## WORK TO BE COMPLETED:
Copy out each line of the data that holds the word "could".

## MATERIAL PROVIDED:
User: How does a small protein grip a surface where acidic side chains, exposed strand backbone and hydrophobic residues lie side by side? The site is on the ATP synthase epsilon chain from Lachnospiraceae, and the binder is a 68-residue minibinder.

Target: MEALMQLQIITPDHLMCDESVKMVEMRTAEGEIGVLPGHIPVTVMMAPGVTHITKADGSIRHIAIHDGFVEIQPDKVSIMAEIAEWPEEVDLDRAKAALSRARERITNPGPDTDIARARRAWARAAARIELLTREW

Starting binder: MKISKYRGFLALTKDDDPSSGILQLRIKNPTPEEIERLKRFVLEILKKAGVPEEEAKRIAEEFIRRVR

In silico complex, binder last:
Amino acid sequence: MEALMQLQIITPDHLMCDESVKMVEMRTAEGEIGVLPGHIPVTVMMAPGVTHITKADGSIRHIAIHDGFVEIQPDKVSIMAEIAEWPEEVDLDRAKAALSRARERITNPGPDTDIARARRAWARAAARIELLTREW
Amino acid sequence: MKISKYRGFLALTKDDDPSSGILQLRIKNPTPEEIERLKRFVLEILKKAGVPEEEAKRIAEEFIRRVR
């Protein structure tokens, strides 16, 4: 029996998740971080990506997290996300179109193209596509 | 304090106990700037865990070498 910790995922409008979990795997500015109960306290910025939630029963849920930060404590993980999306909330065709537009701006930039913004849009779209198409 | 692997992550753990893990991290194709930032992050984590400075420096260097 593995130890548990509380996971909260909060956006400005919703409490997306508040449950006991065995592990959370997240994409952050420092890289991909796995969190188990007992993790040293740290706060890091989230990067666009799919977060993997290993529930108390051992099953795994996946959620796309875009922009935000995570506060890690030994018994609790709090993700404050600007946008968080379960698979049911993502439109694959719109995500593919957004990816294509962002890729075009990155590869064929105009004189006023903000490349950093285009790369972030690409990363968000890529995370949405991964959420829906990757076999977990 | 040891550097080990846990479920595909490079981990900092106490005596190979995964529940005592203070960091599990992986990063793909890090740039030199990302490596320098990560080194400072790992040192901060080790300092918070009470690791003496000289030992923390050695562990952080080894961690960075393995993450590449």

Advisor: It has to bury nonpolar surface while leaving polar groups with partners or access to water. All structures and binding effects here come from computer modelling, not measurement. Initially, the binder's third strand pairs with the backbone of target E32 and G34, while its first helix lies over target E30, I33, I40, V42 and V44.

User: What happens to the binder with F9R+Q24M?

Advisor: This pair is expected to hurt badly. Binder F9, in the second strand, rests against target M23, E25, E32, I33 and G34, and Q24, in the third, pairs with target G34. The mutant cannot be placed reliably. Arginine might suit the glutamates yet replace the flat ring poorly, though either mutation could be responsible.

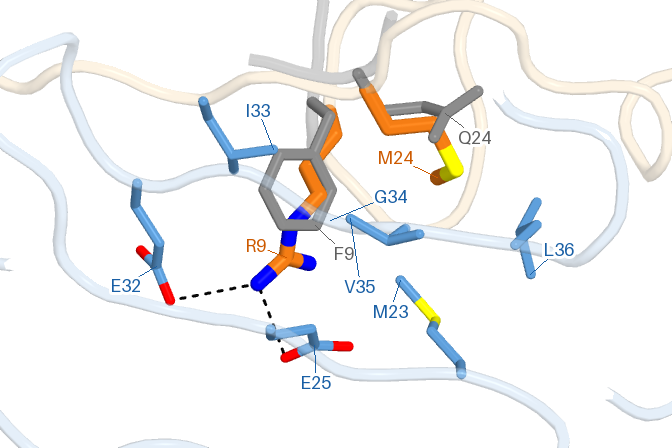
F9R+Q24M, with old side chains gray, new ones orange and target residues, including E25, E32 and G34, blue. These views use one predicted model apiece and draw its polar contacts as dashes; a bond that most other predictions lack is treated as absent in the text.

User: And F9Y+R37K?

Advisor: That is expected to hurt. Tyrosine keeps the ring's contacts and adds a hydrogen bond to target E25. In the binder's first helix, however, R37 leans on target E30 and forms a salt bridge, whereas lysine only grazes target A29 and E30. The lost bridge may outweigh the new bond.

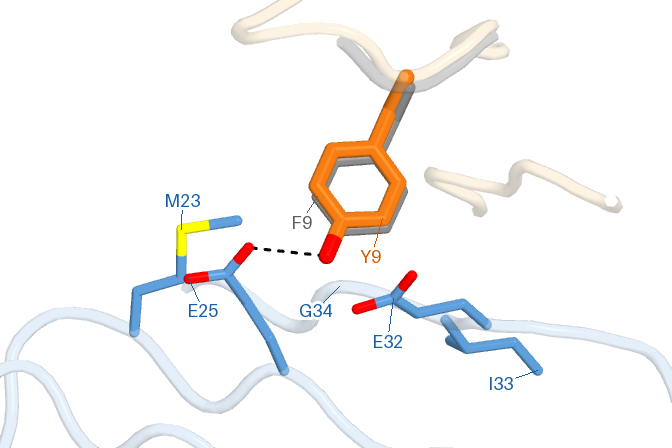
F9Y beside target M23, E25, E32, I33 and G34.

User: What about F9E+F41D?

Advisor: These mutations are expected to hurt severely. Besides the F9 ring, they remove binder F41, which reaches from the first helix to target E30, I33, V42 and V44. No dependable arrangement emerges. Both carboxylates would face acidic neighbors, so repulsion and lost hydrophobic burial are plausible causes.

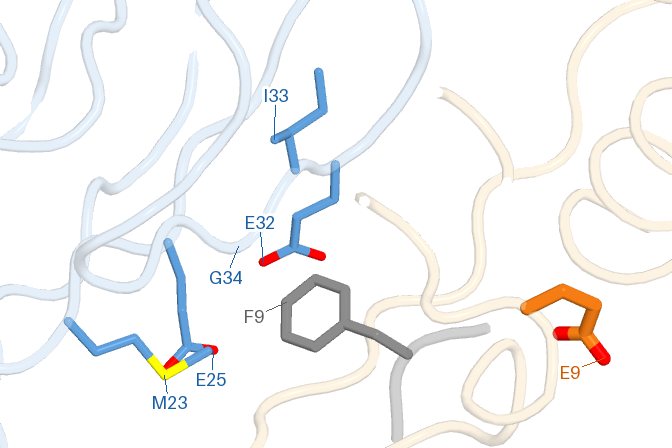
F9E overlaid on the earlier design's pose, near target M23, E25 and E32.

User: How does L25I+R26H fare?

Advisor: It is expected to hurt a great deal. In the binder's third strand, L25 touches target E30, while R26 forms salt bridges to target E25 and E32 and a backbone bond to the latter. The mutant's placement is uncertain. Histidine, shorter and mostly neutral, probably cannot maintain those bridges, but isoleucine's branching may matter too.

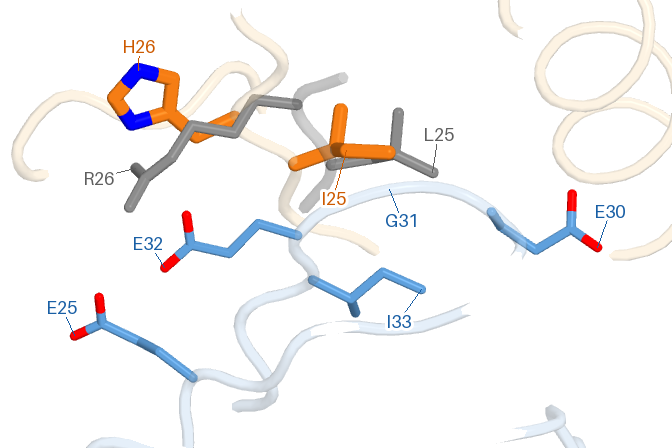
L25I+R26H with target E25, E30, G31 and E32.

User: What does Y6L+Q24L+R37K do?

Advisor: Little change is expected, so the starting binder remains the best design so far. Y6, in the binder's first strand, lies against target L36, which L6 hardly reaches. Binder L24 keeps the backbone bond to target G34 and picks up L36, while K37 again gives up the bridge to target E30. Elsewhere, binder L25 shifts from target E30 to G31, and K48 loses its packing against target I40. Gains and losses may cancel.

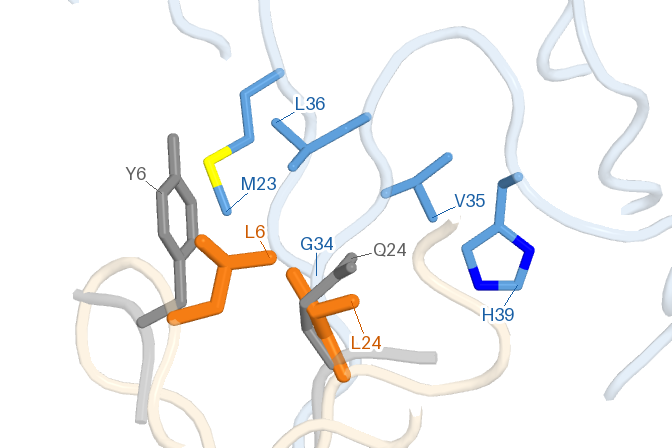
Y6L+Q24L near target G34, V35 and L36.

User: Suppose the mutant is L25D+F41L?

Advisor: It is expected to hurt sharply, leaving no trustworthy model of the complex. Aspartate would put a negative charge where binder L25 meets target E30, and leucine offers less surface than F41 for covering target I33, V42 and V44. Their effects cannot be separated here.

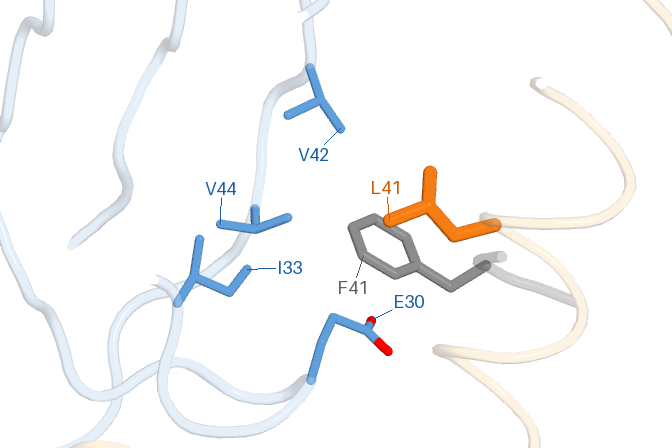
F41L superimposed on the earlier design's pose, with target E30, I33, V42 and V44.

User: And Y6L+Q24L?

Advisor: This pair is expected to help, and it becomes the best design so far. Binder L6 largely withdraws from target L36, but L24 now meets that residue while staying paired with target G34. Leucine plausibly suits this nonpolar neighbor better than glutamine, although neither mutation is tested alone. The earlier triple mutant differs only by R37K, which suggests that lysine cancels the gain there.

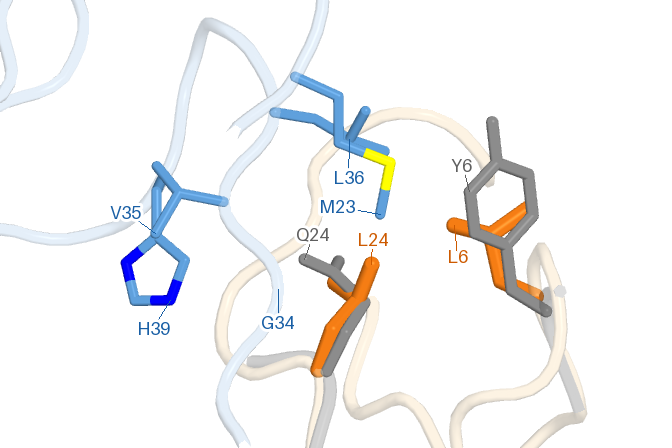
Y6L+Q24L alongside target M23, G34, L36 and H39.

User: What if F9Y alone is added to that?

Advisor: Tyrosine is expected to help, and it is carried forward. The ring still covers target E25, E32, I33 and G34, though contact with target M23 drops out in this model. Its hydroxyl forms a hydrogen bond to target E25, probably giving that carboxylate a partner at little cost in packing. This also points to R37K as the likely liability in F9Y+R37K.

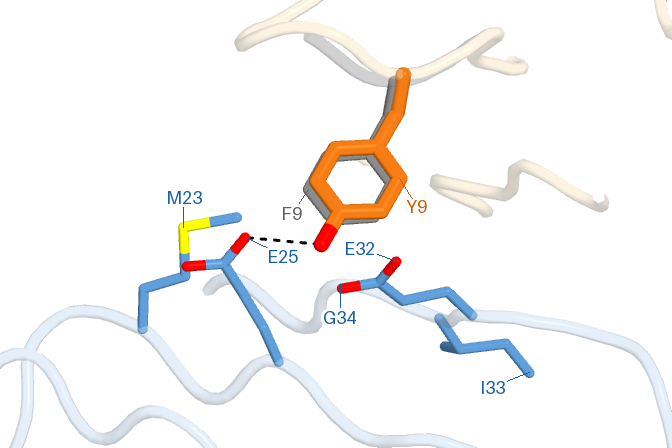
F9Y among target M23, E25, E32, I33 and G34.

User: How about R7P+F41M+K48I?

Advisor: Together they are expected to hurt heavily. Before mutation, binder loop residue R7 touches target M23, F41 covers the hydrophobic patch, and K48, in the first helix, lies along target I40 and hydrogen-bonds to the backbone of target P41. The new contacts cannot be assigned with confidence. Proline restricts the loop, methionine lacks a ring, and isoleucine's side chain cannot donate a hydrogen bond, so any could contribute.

## RESULT OF THIS TASK:
Advisor: This pair is expected to hurt badly. Binder F9, in the second strand, rests against target M23, E25, E32, I33 and G34, and Q24, in the third, pairs with target G34. The mutant cannot be placed reliably. Arginine might suit the glutamates yet replace the flat ring poorly, though either mutation could be responsible.
Advisor: Together they are expected to hurt heavily. Before mutation, binder loop residue R7 touches target M23, F41 covers the hydrophobic patch, and K48, in the first helix, lies along target I40 and hydrogen-bonds to the backbone of target P41. The new contacts cannot be assigned with confidence. Proline restricts the loop, methionine lacks a ring, and isoleucine's side chain cannot donate a hydrogen bond, so any could contribute.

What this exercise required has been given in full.